Cell-free DNA screening (cfDNA) is an optional prenatal blood test. This test looks for certain chromosomal (genetic) conditions in a developing baby. It’s also called noninvasive prenatal testing (NIPT). cfDNA can be done after 10 weeks of pregnancy – ideally between 11 and 21 weeks.
What does cfDNA screen for?
This test screens for some conditions caused by too many chromosomes. These conditions include Down syndrome, trisomy 18, and trisomy 13. In pregnancies with one baby, cfDNA also screens for variations in the X and Y sex chromosomes. These conditions include Turner syndrome, Klinefelter syndrome, trisomy X, and XYY. Sex chromosomal conditions can’t be screened in a twin pregnancy.

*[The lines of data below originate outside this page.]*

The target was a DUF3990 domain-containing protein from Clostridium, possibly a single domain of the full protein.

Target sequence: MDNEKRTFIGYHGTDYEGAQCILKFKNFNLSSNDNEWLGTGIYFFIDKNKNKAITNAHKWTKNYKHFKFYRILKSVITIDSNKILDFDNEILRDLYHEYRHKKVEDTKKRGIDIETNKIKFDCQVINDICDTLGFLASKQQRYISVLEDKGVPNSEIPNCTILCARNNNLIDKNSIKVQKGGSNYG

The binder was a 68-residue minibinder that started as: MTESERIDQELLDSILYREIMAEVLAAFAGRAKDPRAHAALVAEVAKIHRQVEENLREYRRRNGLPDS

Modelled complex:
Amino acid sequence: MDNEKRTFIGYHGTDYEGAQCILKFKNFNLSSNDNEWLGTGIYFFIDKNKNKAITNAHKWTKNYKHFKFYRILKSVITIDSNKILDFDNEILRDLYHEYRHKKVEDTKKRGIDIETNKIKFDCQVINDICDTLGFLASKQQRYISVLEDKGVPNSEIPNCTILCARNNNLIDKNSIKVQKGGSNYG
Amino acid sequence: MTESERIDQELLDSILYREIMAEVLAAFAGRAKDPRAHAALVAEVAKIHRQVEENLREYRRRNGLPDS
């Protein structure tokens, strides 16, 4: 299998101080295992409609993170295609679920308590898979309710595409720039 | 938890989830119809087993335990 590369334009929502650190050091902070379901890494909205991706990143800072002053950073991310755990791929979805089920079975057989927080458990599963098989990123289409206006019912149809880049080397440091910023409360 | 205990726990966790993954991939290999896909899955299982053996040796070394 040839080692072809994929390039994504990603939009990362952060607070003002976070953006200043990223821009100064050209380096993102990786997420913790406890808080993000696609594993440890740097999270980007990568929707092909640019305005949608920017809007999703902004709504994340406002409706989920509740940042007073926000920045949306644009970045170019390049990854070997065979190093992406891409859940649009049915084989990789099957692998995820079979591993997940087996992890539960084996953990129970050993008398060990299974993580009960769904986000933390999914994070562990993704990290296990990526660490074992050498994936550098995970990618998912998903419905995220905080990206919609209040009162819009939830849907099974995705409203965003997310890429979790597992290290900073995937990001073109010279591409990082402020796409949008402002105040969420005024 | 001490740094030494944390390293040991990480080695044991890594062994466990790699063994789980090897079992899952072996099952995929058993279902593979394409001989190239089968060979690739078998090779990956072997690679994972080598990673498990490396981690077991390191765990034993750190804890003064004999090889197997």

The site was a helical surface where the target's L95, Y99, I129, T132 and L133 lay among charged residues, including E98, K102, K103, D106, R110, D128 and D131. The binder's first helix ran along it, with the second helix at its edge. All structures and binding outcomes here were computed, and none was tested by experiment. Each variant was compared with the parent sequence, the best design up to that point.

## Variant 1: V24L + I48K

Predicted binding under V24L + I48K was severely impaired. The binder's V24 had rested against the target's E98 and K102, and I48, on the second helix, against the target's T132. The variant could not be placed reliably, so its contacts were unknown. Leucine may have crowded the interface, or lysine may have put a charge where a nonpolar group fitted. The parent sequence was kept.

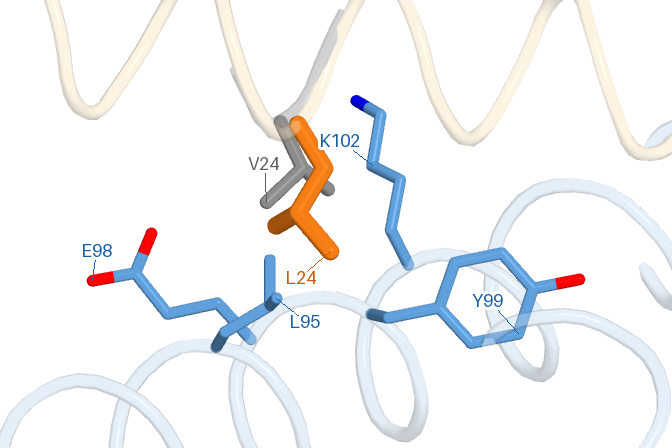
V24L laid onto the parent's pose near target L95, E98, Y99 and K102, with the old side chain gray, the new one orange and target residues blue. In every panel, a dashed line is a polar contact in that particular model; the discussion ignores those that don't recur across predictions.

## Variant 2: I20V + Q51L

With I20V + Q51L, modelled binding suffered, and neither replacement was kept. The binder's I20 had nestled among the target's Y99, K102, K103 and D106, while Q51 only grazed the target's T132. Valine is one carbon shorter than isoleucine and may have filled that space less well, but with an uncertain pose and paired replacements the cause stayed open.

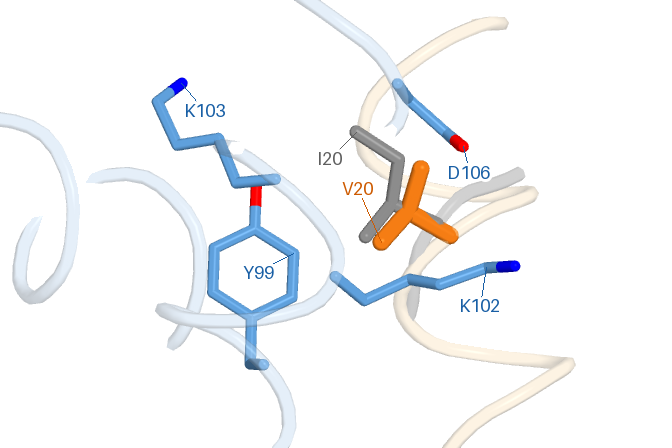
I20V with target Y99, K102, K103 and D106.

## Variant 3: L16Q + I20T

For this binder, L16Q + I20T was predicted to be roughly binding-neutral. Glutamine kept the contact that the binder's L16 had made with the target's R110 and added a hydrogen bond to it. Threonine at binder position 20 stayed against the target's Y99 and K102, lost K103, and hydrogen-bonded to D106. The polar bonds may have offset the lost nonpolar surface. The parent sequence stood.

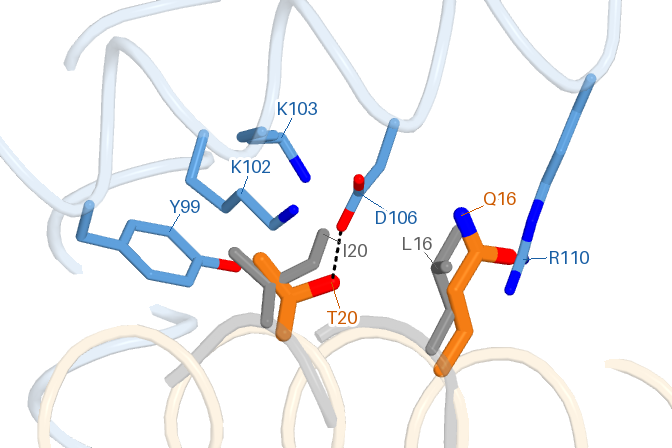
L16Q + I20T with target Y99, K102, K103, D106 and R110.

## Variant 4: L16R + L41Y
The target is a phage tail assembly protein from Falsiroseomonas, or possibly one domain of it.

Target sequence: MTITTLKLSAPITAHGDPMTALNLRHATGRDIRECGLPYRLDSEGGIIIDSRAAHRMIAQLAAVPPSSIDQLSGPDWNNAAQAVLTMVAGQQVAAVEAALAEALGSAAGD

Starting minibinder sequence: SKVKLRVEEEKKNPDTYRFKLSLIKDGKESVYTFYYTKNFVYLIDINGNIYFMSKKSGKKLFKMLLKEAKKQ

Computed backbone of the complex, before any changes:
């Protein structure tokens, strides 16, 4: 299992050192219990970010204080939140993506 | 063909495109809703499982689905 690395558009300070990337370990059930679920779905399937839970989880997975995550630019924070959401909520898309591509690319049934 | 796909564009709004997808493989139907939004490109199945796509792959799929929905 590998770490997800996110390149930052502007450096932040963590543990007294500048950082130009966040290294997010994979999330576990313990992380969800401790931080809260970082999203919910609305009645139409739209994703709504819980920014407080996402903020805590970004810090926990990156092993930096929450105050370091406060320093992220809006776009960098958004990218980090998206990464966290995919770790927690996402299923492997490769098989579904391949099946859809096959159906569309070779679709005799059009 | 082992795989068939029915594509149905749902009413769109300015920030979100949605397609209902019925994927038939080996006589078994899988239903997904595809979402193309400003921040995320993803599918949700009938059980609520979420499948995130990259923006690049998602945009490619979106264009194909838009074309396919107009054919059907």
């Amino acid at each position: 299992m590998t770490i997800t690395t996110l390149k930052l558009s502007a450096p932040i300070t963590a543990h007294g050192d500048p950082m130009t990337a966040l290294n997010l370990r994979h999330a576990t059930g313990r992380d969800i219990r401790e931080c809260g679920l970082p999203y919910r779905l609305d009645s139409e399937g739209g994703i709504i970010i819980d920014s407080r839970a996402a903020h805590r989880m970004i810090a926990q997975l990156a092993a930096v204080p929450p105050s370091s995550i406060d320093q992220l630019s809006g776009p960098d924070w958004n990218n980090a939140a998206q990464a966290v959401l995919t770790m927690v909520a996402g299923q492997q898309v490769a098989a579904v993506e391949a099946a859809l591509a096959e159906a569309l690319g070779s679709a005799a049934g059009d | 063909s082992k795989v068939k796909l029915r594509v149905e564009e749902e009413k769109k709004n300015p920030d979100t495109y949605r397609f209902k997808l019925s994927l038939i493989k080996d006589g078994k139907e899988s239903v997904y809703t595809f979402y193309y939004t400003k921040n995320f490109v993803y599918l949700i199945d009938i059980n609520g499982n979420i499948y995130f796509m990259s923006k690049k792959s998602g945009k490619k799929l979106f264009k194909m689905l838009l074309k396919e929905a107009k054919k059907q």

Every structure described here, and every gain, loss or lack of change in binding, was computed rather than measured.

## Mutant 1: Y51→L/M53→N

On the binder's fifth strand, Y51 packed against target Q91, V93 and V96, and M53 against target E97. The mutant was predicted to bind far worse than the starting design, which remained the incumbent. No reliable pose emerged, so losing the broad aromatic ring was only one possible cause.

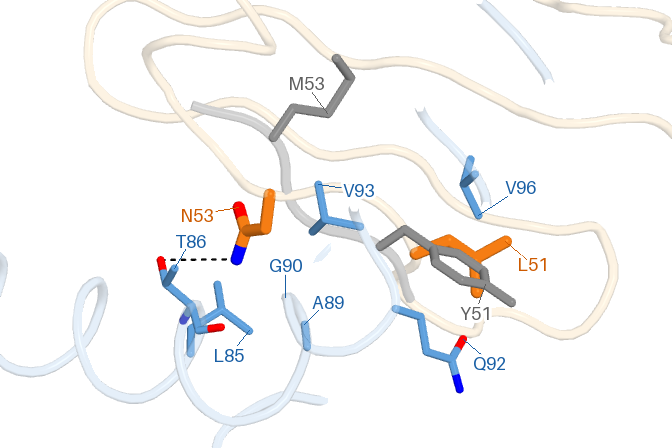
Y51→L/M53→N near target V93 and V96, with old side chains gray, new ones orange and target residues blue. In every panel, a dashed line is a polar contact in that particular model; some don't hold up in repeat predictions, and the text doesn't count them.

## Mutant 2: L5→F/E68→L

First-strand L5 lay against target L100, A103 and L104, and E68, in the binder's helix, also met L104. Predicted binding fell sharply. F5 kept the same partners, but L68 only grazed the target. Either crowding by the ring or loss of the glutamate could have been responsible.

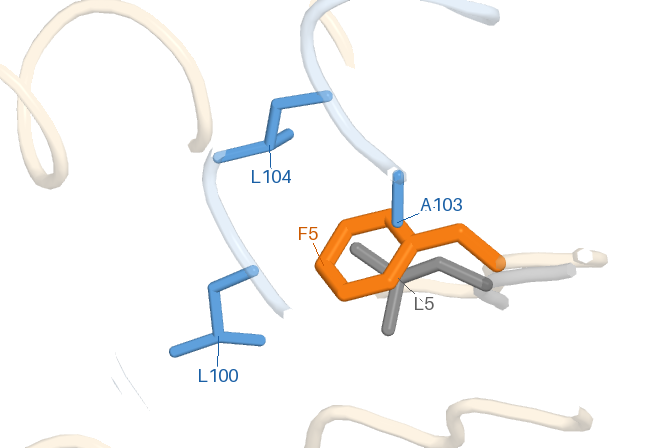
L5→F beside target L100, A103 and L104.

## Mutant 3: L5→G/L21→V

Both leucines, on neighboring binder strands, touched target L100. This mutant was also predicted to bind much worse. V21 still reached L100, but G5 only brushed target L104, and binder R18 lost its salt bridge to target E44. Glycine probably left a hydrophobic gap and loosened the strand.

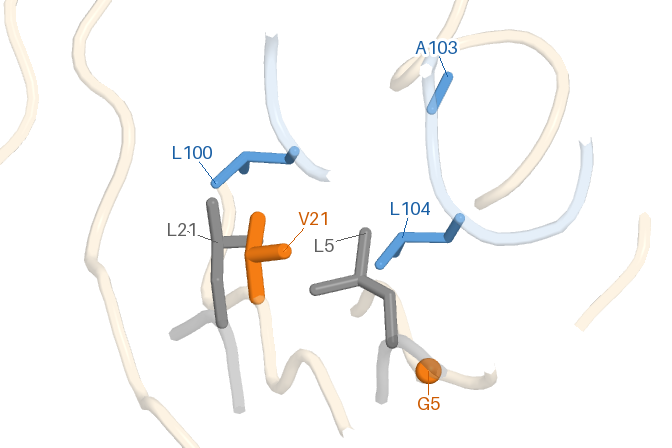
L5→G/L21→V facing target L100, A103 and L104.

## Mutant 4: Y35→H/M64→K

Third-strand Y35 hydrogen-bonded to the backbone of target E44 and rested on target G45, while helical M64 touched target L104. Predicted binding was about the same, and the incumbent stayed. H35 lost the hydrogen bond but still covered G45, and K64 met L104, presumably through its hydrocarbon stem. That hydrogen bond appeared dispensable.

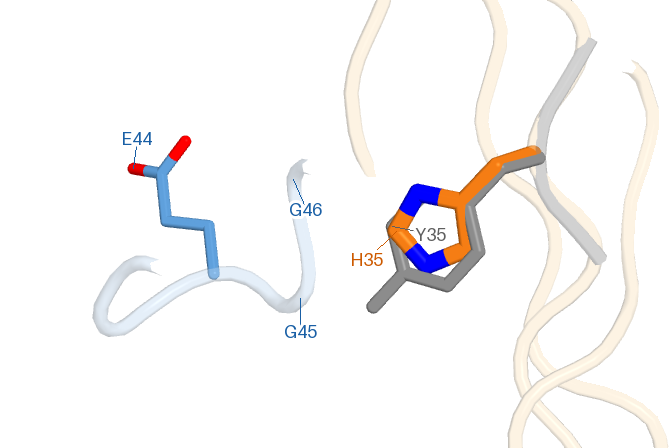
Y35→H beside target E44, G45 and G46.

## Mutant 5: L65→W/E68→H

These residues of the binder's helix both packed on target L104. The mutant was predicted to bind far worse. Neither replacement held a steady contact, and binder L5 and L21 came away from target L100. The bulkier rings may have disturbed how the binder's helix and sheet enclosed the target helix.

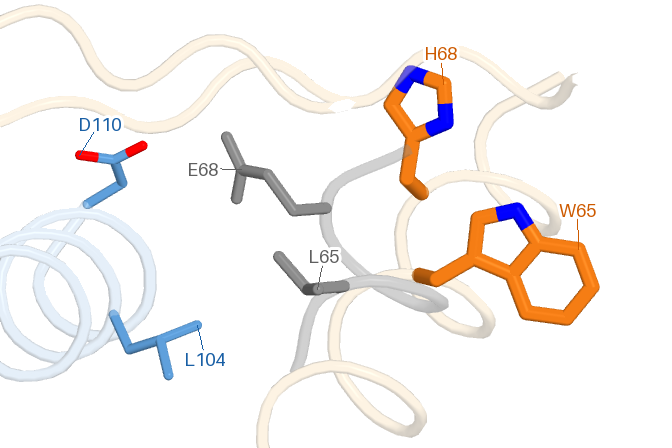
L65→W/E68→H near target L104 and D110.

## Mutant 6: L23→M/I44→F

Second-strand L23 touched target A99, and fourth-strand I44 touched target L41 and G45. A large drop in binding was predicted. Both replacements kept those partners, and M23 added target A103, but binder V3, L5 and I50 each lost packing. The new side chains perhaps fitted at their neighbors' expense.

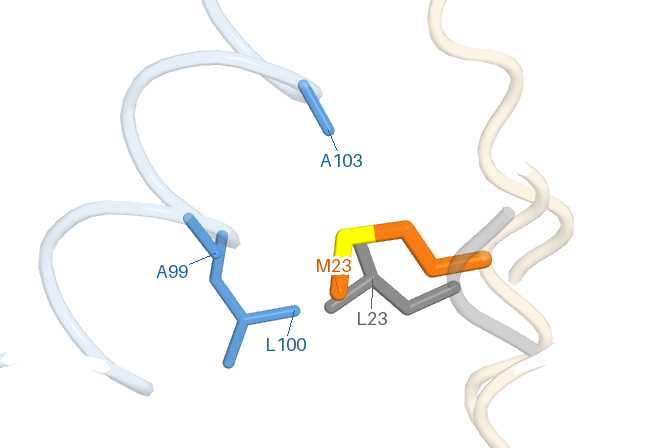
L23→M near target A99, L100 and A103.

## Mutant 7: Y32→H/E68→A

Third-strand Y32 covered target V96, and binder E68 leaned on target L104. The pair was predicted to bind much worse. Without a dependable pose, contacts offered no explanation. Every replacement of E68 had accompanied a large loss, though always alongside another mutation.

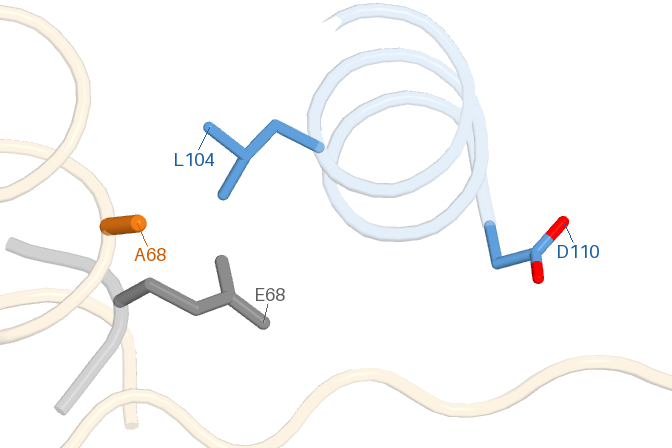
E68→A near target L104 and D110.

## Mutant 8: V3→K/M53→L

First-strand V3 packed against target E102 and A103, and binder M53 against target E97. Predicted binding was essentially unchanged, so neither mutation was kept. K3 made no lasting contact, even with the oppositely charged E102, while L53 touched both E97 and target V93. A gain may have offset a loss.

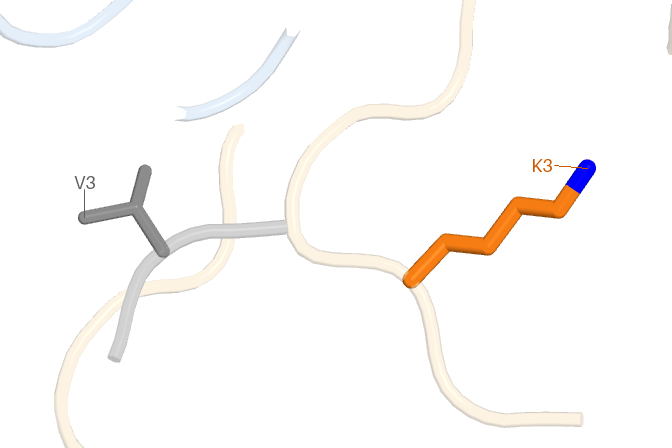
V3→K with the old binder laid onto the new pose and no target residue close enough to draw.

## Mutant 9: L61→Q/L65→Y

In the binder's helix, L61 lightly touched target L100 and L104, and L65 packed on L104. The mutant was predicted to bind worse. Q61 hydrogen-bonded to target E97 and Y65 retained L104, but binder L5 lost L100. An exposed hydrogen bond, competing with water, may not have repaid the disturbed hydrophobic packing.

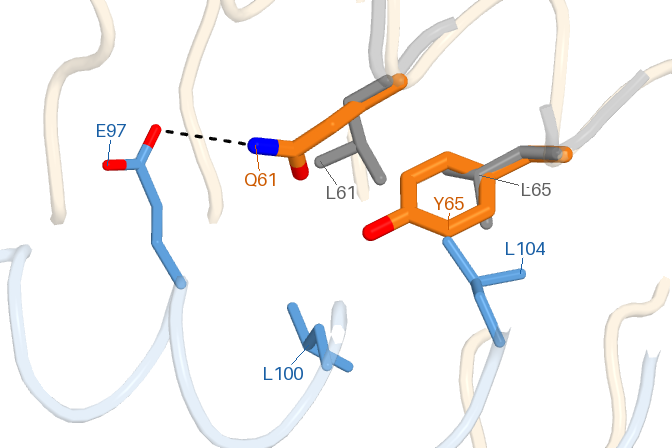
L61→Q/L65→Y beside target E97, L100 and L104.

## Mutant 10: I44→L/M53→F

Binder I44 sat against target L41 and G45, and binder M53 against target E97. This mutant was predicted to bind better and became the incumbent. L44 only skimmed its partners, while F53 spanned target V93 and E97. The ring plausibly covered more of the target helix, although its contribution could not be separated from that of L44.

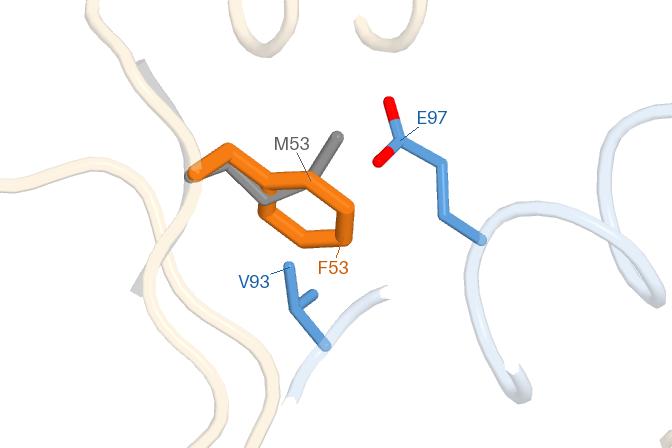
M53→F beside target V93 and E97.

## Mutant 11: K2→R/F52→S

The test doesn’t screen for any other chromosomal conditions or birth defects.
Can cfDNA tell the sex of the baby?
Yes, cfDNA can predict the sex of the baby. This can be included in the test results on request. There’s a small chance (less than 1 percent) for the sex prediction to be wrong.
How does cfDNA work?
The test studies bits of fetal DNA that can be found in a person’s blood when they’re pregnant. These fragments of fetal DNA come mainly from the placenta.
What type of results could I get?
cfDNA test results can be:
- Screen negative. This result means the baby is unlikely to have any of the conditions the test looked for.
- Screen positive. This means the baby has a higher chance of having one of the chromosomal conditions the test looked for. Your doctor will talk to you about additional testing that can find out for sure.
- Inadequate (no result). This means the sample didn’t meet our quality standards and a result couldn’t be obtained. Your doctor may order a repeat cfDNA test or refer you to a specialist to talk about other options.
Are screening tests 100 percent accurate?
Not always. CfDNA tests can:
- Give a false positive result. This is when the test results are positive, but the baby does not have any of the conditions the test looked for.
- Give a false negative result. This is when the test results are negative, but the baby does have one of the conditions the test looked for. This type of result is rare.